> Activity:
For this exercise, copy out each line of the material below that includes "MKIDFTGKVALITGAGSGMGLATAEAFLDAGASVVLSGNNYESIKEQADRLSAKGKTLALKCDVSNEQEVKALIENTVKEFGRIDAAYNNAGIMPPFAEIAEADTEDFISVHDVNLKGVWLCVKYQVQQMLKQGSGTIVNCASMGAIDGVAGRTIYCSTKHGVVGITKSAALEYASKGIRINAVCPGVIDTPMVSTMLTGEADVLNALINQVPIKRLGRADEIAQAVLWLSSEASSFVVGHSLVVDGGITIQ".

> Entries supplied:
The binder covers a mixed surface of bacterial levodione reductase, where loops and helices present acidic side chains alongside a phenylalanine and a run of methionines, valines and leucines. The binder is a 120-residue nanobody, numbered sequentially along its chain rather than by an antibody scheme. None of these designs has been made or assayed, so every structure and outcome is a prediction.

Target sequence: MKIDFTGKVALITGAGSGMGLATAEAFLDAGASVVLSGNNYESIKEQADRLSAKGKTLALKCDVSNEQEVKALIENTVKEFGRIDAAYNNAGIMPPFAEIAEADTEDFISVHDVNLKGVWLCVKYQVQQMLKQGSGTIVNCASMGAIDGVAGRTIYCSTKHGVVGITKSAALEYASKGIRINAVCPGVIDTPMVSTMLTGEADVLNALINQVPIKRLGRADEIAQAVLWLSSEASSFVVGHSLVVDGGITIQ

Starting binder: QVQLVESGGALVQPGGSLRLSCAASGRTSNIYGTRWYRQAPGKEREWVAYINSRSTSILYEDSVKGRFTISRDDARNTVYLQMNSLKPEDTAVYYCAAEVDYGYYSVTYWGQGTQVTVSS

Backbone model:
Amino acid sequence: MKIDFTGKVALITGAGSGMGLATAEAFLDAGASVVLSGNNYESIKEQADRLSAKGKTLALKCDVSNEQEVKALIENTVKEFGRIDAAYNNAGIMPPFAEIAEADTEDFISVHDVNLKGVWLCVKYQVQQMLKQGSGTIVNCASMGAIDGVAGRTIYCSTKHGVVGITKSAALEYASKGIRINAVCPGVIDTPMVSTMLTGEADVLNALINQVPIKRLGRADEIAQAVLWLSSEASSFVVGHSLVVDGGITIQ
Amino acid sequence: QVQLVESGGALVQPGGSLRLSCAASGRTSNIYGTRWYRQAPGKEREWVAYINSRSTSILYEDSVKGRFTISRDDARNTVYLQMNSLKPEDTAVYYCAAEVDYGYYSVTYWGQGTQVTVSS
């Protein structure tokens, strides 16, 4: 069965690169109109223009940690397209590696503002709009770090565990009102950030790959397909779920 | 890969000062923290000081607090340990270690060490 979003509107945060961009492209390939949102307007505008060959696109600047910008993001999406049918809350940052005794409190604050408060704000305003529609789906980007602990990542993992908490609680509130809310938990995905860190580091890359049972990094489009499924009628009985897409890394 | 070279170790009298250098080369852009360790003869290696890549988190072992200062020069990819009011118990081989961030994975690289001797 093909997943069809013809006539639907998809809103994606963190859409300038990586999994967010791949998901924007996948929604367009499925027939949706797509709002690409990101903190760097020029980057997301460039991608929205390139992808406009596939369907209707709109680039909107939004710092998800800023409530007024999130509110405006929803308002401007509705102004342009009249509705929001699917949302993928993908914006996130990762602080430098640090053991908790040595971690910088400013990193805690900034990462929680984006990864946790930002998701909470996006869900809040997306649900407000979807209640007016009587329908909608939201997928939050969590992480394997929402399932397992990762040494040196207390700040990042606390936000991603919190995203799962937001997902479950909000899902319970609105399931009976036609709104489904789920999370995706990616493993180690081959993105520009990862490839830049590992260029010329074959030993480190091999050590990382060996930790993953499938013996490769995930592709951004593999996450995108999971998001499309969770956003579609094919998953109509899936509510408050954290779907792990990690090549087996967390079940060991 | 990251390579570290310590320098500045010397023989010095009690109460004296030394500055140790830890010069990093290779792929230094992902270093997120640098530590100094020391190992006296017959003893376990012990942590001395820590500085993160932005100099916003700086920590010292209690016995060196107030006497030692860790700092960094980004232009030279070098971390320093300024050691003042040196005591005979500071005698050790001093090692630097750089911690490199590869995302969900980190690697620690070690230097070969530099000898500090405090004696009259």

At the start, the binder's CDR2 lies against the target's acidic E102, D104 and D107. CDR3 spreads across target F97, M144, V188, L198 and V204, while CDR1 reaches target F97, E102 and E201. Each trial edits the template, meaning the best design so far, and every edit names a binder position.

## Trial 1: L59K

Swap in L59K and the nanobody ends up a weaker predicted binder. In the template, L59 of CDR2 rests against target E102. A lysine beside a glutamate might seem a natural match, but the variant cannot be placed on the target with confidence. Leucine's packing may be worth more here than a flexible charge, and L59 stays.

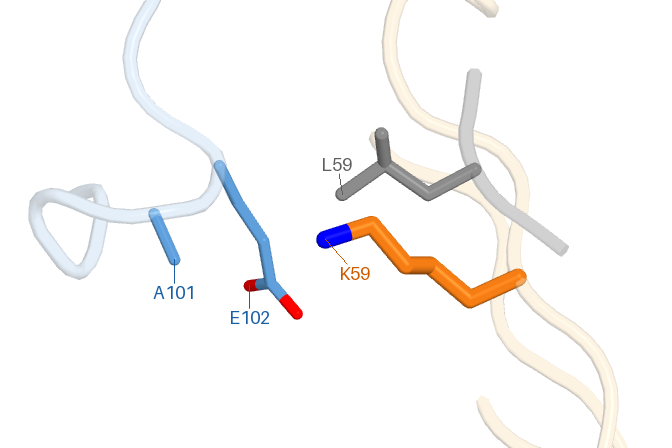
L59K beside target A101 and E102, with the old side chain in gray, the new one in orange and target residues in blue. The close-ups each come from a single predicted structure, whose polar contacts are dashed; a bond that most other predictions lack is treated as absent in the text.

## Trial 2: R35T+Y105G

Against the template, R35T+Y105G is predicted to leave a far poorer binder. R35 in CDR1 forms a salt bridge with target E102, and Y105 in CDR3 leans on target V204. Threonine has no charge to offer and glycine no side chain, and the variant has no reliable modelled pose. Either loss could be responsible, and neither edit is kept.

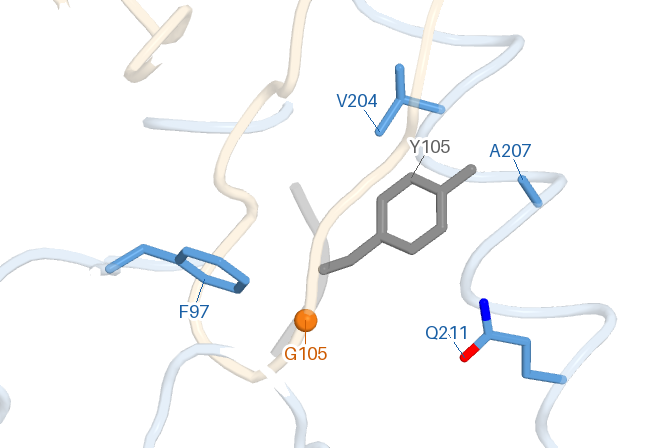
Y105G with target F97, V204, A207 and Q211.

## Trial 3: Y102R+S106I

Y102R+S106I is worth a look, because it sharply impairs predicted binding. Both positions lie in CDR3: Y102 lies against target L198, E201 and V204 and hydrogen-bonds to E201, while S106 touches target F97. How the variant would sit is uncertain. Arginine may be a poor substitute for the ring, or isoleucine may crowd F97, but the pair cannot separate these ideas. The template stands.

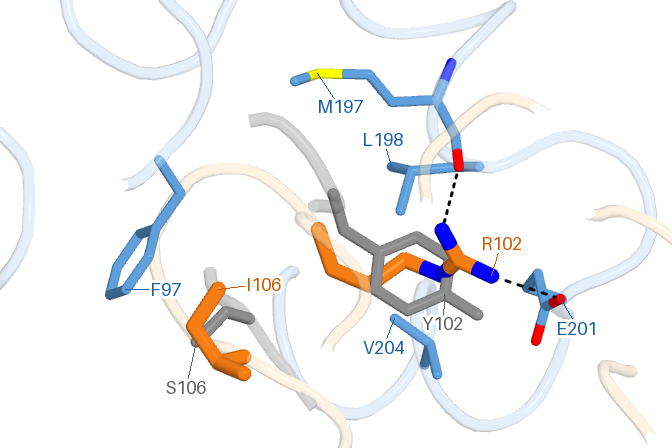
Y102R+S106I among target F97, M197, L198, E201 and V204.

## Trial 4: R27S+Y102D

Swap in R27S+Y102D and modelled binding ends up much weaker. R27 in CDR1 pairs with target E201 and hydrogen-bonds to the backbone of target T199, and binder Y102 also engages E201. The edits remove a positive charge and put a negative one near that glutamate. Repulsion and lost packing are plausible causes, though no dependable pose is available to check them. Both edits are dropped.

> Solution:
Target sequence: MKIDFTGKVALITGAGSGMGLATAEAFLDAGASVVLSGNNYESIKEQADRLSAKGKTLALKCDVSNEQEVKALIENTVKEFGRIDAAYNNAGIMPPFAEIAEADTEDFISVHDVNLKGVWLCVKYQVQQMLKQGSGTIVNCASMGAIDGVAGRTIYCSTKHGVVGITKSAALEYASKGIRINAVCPGVIDTPMVSTMLTGEADVLNALINQVPIKRLGRADEIAQAVLWLSSEASSFVVGHSLVVDGGITIQ
Amino acid sequence: MKIDFTGKVALITGAGSGMGLATAEAFLDAGASVVLSGNNYESIKEQADRLSAKGKTLALKCDVSNEQEVKALIENTVKEFGRIDAAYNNAGIMPPFAEIAEADTEDFISVHDVNLKGVWLCVKYQVQQMLKQGSGTIVNCASMGAIDGVAGRTIYCSTKHGVVGITKSAALEYASKGIRINAVCPGVIDTPMVSTMLTGEADVLNALINQVPIKRLGRADEIAQAVLWLSSEASSFVVGHSLVVDGGITIQ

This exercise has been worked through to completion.